Hatʻhondas awoke in terrible pain; he was doubled up like an old man and began to cough badly. After much effort and great suffering, he succeeded in putting on the other man’s garments and in dragging himself some distance to a log, on which he sat, holding his bow and arrows, with his head bowed in sorrow.

After he had been sitting there a couple of hours, a poor, destitute-looking girl came to him, saying: “My mother lives not far from here. I will take you to her.” On going home with the girl he learned that her mother was his own sister and that she was therefore his niece. He told his sister about the visit of the two women, about setting out to shoot the eagle and being robbed on the road of everything but his bow and arrows, and, lastly, about becoming decrepit and aged-looking from the effects of the hickory bark thrust down his backbone. His sister and her daughter were very poor. They had no meat. As they were talking, a robin perched on the edge of the smoke-hole. Hatʻhondas drew his bow with great difficulty and shot an arrow which killed the bird. His sister cut it into small pieces and, bruising them, made some soup, which in a measure strengthened her brother. The next day a partridge came in like manner and he killed that, too; and then a turkey, so they had provision enough. Many days later his sister drew the bark from her brother’s back and he became well again.

As he sat by the door one day he heard a great shouting and tumult, and asked what it meant. They told him that it was the sounds made by those who had assembled to shoot the eagle, and [142]pointed out the great hickory tree, the top of which could be seen above the forest, seemingly not more than 200 or 300 rods away.

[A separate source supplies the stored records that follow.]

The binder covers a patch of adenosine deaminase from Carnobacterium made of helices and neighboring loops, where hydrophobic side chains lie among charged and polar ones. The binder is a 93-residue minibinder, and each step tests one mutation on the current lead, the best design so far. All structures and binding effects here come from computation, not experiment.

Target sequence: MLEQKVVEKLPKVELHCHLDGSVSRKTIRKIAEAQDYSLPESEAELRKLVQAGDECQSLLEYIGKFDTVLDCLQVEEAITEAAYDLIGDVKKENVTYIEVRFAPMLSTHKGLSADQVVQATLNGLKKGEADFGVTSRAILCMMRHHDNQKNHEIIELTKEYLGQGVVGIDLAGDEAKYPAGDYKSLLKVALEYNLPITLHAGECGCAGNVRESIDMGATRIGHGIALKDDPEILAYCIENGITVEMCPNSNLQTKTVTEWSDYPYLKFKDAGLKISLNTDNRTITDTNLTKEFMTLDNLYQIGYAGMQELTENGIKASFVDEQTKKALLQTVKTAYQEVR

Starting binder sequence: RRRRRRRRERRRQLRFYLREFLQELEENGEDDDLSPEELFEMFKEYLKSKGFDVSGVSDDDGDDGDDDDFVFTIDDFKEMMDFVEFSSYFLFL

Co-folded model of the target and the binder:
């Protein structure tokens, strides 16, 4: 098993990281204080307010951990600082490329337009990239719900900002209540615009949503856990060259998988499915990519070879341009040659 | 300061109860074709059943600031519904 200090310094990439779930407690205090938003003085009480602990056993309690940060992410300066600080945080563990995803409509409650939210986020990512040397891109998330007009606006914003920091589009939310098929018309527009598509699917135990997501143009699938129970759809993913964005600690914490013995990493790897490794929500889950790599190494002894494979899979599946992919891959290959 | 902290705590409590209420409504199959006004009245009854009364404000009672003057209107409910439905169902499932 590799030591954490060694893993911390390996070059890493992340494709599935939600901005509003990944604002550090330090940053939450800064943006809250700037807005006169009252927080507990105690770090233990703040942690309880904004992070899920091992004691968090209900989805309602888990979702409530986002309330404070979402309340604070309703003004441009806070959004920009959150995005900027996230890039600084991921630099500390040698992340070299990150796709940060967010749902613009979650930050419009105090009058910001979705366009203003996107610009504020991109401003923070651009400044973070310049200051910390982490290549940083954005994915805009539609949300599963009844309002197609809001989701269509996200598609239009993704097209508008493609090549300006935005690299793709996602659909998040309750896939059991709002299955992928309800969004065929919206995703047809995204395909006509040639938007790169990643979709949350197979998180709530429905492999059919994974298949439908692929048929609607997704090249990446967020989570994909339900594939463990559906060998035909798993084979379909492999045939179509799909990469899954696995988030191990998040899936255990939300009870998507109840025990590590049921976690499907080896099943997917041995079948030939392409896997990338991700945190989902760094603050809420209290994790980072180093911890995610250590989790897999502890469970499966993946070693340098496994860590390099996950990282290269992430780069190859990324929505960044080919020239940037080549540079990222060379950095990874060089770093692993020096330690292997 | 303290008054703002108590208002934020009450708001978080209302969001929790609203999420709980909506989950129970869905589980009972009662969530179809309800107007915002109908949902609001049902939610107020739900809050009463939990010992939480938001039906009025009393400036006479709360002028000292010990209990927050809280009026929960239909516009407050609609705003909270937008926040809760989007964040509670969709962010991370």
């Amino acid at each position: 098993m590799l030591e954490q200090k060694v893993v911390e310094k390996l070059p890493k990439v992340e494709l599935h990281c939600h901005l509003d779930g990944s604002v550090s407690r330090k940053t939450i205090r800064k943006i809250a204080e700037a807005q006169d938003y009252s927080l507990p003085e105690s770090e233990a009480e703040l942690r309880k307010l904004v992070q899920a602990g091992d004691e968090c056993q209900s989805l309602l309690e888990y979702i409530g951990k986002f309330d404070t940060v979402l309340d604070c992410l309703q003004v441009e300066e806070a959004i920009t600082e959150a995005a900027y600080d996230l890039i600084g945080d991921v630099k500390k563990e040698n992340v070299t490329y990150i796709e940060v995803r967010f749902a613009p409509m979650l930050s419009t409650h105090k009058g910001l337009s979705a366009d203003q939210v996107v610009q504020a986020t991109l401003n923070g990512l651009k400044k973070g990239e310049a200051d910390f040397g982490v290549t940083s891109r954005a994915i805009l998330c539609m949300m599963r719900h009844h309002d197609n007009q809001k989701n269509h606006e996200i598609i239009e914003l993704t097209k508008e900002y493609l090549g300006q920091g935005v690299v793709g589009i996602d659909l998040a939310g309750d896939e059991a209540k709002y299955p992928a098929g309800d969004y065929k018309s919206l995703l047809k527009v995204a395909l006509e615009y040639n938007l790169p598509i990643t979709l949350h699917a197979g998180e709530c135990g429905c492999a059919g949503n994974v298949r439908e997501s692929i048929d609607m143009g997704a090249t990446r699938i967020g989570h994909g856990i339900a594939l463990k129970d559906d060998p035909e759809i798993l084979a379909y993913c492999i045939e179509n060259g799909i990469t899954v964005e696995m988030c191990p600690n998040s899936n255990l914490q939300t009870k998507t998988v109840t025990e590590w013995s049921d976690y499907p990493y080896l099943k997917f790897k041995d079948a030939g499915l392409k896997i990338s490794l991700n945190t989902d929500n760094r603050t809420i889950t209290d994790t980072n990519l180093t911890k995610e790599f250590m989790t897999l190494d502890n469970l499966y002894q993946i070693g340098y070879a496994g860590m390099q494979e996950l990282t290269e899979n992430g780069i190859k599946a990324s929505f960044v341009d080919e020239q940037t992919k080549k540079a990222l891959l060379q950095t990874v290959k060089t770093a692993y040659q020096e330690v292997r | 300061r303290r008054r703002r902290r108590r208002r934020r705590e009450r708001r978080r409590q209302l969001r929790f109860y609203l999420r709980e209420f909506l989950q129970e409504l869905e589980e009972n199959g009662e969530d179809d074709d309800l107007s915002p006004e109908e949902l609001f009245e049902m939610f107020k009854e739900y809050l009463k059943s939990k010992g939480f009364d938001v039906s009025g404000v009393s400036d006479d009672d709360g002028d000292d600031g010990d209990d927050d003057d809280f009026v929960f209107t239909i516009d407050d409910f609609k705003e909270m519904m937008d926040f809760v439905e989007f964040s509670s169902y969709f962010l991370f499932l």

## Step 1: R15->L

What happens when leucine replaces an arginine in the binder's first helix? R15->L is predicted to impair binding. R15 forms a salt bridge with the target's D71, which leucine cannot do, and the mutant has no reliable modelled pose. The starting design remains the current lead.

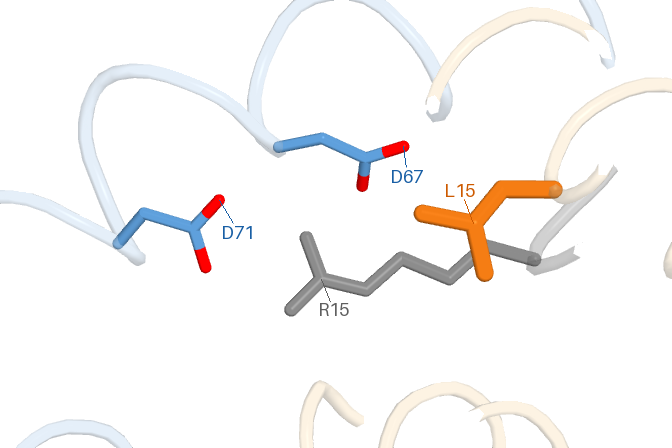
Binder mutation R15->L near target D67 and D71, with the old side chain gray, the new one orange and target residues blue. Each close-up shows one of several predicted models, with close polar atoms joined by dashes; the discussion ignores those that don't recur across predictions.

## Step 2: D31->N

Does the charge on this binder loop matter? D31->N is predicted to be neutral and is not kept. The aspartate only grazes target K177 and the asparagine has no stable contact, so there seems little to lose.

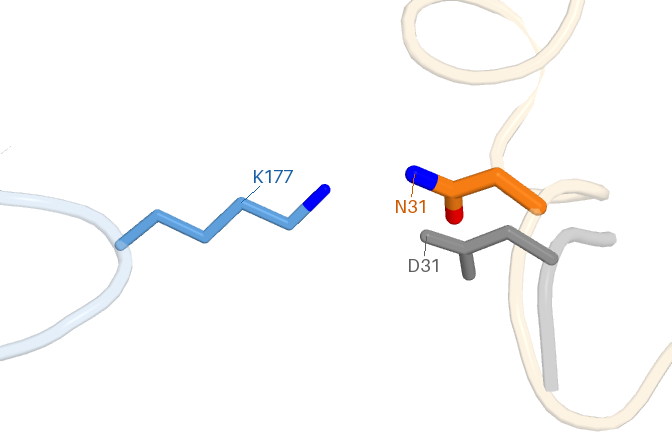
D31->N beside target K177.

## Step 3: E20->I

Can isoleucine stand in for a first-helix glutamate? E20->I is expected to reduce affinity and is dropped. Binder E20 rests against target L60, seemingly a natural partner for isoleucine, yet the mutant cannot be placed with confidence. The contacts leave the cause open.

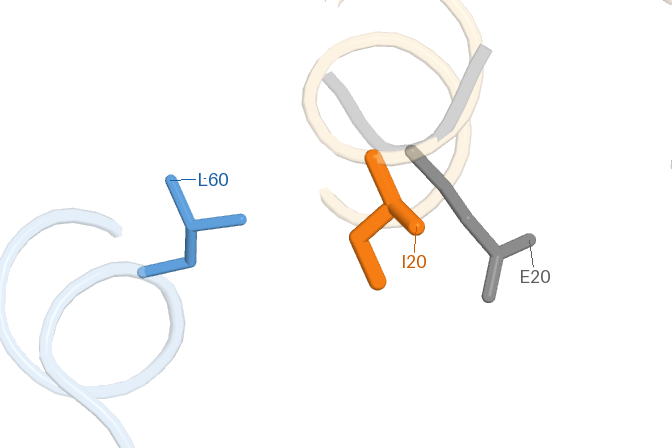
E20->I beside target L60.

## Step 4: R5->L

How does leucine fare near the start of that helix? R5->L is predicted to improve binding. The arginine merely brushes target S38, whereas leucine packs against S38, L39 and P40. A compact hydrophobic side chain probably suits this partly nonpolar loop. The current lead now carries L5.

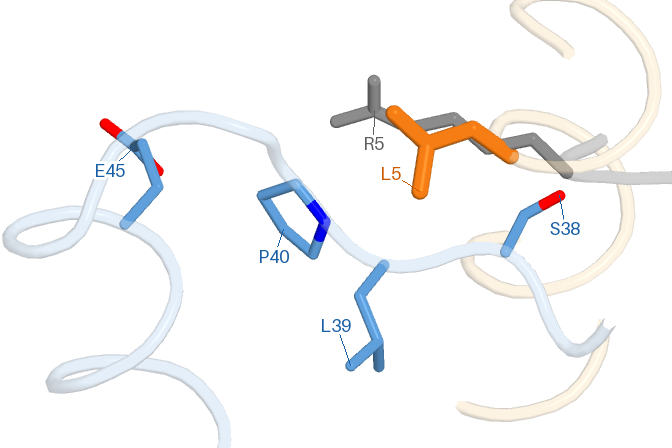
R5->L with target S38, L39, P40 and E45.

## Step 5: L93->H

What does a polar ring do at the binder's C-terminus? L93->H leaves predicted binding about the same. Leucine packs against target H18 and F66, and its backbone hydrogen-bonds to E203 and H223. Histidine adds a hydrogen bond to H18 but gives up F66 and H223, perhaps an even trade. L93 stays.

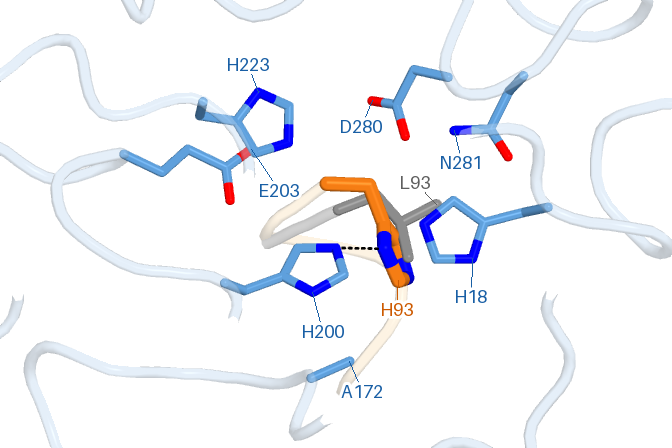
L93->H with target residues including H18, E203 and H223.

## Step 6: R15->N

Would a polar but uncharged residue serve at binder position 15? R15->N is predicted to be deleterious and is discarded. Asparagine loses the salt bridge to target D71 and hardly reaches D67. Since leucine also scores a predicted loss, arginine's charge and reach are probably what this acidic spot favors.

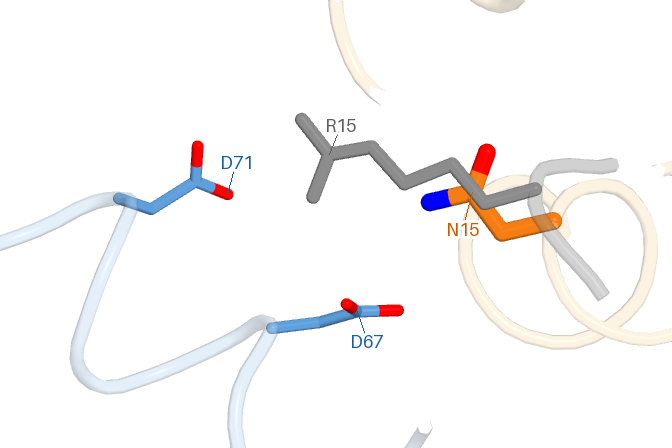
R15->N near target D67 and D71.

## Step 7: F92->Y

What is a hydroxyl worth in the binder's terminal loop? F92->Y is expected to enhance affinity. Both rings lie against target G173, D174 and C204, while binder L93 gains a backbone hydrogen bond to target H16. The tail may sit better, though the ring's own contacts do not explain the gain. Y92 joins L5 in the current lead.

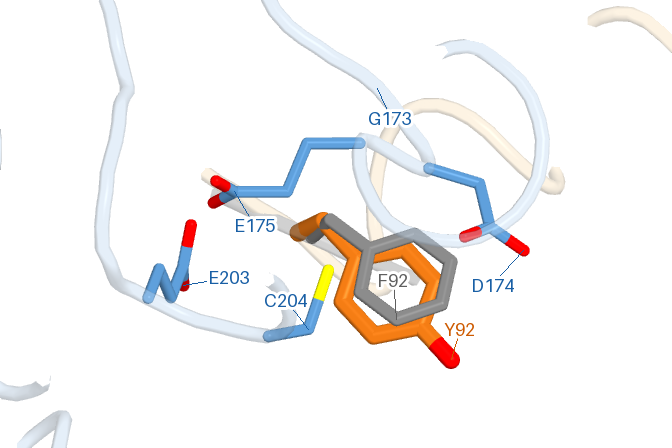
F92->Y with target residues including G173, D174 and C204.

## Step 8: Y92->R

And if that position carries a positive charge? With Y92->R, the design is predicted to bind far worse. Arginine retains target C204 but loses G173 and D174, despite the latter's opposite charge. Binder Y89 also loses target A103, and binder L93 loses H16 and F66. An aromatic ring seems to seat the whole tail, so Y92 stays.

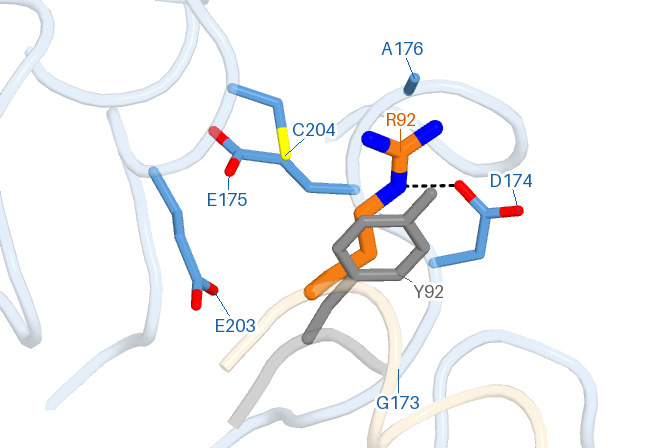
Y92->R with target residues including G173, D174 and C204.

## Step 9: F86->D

The next day, on looking toward the tree, he could see that some arrows came very near the eagle, some not so near, and others far away from it. At last he said, “I must shoot an arrow at that eagle.” “Oh!” said the sister, “you can not hit it from here.” But he would have his own way, and going outside of the lodge with his bow and arrow, he said to his sister’s daughter: “Go out into the crowd. When I shoot the arrow and the bird falls to the ground run and bring it here with the arrow sticking in it, and let no one take it from you.” The girl went. Her uncle shot, and his arrow, flying through the air, struck the eagle. When she grasped the bird after it had fallen to the ground a man pushed her aside, and snatching the bird from her disappeared in the crowd. She cried out, but no one heeded her. Now, the crowd gathered at a mound, a short distance from the tree. On this mound the great witch woman was sitting with her friends to witness the shooting. The people stood in a circle. The stranger came up with the eagle and claimed her youngest daughter, who, insisting that he was not the right man, refused to marry him; but the old woman said her promise must be kept, and had the marriage proclaimed.

When, in the evening, the young wife would not remove her designated husband’s clothing, the old woman did so. On taking off the moccasins, and throwing them, tied together, over a crossbar near the couch, they became owls, so wretchedly weak that they were barely able to hold on to their perch; and so with the panther, the wildcats, and the otter; they seemed scarcely alive.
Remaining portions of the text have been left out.